Con trapos blancos enarbolados y como si fueran los hinchas de un equipo de fútbol, durante la travesía tuvieron que gritar que eran civiles para evitar ser atacados. Y sí, sus pregones contrarrestaron las balas, pero no esquivaron la desconfianza del grupo ilegal armado. “Cuando llegamos allá, con los heridos, la guerrilla requisó el bote para verificar que no hubiesen paramilitares camuflados entre nosotros”, recuerda.

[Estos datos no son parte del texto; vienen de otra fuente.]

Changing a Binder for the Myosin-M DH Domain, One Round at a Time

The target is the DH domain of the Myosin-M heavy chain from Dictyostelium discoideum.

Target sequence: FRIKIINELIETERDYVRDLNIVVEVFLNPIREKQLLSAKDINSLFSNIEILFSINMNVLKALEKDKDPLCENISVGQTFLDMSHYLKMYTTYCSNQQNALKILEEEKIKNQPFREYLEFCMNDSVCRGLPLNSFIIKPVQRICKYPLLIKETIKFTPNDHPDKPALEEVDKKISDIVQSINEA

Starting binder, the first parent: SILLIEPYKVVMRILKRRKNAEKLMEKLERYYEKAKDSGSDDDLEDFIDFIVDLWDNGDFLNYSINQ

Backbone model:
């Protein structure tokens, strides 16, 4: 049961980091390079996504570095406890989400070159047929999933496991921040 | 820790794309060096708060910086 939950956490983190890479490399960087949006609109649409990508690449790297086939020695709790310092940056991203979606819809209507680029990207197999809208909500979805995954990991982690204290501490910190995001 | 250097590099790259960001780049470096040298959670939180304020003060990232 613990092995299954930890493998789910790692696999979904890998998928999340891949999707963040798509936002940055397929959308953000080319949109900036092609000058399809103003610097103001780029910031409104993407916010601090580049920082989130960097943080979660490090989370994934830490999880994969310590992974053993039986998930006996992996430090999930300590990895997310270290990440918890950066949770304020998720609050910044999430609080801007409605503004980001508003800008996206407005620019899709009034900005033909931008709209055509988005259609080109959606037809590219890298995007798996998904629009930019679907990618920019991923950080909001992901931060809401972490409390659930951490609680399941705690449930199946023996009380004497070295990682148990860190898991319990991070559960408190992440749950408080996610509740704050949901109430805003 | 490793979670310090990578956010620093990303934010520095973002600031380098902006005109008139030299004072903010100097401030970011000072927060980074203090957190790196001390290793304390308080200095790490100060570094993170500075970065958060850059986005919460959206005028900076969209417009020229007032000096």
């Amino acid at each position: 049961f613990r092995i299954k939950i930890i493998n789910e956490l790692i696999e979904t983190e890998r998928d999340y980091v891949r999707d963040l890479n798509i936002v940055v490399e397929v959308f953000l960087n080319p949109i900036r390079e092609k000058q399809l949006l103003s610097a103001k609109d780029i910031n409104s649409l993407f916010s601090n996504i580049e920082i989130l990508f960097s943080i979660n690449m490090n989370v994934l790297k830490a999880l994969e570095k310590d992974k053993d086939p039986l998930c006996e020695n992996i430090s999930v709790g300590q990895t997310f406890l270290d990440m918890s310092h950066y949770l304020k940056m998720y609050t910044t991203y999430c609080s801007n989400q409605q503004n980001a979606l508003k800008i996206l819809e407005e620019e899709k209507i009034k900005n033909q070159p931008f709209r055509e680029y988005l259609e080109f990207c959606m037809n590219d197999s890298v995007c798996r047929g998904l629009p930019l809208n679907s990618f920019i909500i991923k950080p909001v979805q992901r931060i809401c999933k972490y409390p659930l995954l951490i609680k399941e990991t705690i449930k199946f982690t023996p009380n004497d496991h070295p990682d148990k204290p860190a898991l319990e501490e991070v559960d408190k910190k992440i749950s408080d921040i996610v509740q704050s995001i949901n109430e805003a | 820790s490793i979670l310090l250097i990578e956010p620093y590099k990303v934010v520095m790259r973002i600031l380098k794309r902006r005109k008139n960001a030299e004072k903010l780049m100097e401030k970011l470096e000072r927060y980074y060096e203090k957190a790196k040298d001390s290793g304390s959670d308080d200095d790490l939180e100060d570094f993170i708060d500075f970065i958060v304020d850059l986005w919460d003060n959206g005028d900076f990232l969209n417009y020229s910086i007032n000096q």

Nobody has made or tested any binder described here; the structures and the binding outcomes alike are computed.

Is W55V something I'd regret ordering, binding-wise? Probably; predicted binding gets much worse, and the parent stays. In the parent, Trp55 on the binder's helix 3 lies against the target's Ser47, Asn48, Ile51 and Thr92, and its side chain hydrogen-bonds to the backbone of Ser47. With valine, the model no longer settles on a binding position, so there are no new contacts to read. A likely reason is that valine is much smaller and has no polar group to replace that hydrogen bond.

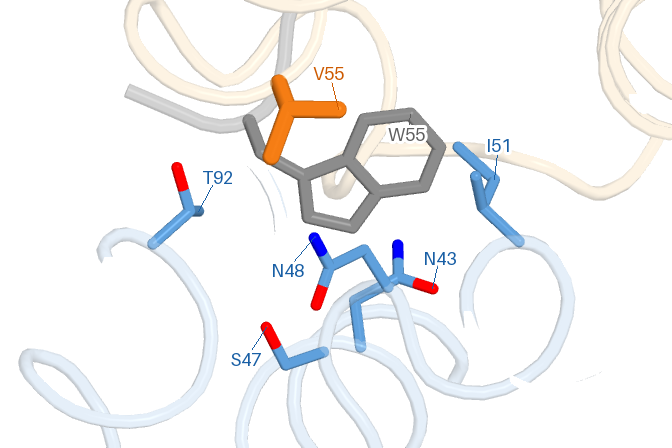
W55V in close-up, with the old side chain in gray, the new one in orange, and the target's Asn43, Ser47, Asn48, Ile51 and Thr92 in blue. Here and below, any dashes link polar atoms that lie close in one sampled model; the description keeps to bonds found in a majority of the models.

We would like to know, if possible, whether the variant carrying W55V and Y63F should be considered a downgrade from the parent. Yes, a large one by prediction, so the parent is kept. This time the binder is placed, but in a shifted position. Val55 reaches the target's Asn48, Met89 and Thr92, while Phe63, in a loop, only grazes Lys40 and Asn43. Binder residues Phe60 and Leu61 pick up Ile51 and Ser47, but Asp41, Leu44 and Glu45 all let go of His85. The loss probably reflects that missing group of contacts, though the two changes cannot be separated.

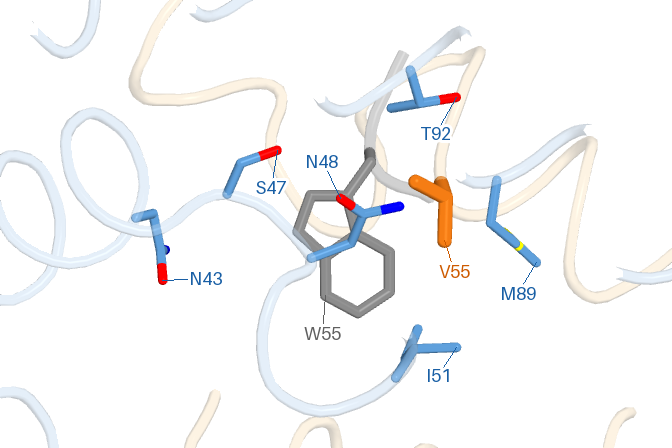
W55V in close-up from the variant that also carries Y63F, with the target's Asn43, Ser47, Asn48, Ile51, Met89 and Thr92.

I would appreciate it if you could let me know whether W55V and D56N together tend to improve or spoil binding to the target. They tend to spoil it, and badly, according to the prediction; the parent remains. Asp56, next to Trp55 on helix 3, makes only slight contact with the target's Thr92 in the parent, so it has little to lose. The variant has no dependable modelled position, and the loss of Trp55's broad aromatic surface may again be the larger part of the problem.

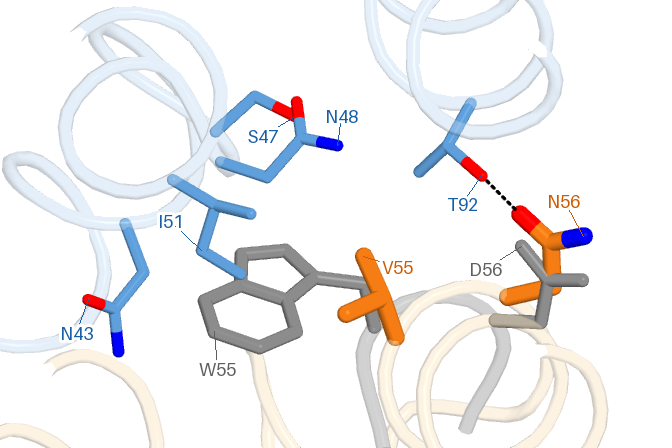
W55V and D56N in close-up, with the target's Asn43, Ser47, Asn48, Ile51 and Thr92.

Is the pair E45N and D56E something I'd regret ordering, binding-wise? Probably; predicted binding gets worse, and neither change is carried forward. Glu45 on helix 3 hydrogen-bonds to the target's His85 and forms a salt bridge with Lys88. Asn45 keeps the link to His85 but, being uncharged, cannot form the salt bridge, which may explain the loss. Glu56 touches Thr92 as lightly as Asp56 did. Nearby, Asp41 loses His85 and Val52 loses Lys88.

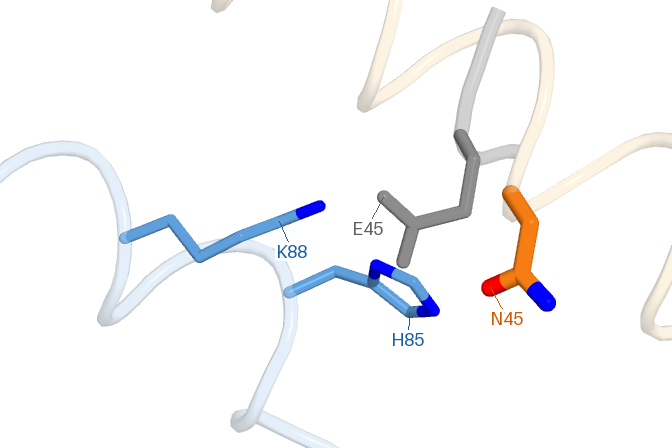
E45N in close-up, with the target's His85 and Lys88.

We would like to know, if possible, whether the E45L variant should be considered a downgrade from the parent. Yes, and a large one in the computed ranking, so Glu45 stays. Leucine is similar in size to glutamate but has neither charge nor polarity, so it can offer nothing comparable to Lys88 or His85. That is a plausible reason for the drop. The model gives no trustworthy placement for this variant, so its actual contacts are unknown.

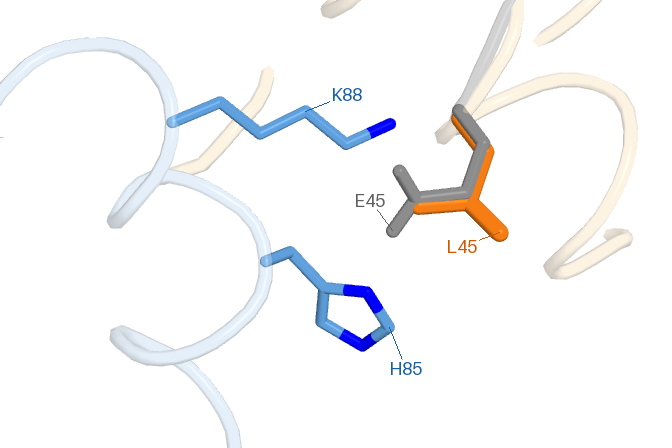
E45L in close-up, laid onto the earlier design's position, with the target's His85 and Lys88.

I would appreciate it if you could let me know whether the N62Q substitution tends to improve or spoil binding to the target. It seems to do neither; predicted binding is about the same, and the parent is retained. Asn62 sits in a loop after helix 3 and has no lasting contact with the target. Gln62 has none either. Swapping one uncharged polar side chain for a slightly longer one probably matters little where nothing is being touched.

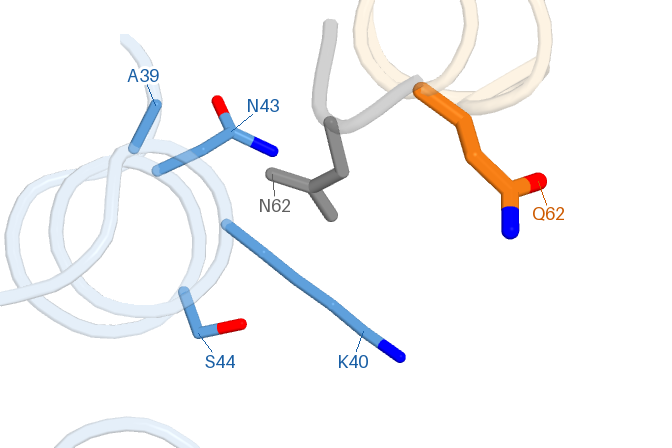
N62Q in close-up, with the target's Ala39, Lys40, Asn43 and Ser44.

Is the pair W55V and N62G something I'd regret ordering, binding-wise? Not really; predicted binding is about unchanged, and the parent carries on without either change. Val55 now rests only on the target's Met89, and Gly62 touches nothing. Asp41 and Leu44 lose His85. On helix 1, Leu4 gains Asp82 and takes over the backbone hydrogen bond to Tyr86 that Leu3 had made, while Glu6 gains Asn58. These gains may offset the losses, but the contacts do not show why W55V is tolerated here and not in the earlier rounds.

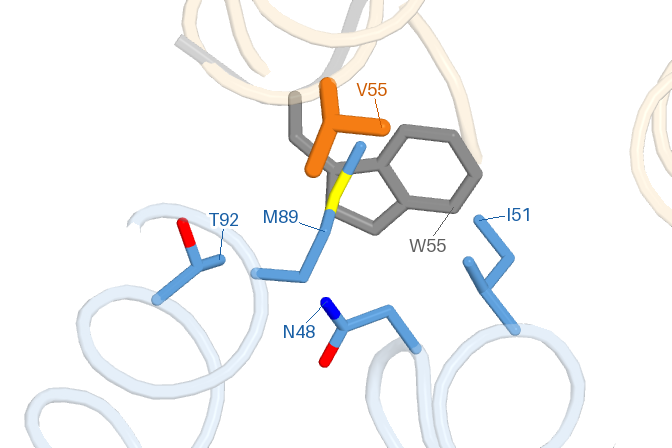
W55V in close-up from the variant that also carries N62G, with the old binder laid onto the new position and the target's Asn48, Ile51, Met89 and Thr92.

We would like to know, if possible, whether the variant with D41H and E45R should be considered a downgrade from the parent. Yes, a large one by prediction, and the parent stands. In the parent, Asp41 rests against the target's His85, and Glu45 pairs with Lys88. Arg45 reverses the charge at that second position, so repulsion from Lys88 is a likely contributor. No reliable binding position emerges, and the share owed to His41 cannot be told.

La gente –cuenta Domingo– no pudo sacar nada de sus viviendas, ni dinero ni implementos para cocinar; fueron otros los que se sintieron acreedores de esas pertenencias. “En Vigía del Fuerte veíamos a paramilitares y guerrilleros de civil, vestidos con la ropa que sacaron de las casas de la gente de Bojayá, aprovechando que estaban solas las viviendas”.
No solamente murieron ese día los civiles que estaban en la iglesia, sino que también hubo varios combatientes tanto de la guerrilla como de los paramilitares que resultaron heridos y que fueron a morir en la parte de atrás del pueblo, por la montaña.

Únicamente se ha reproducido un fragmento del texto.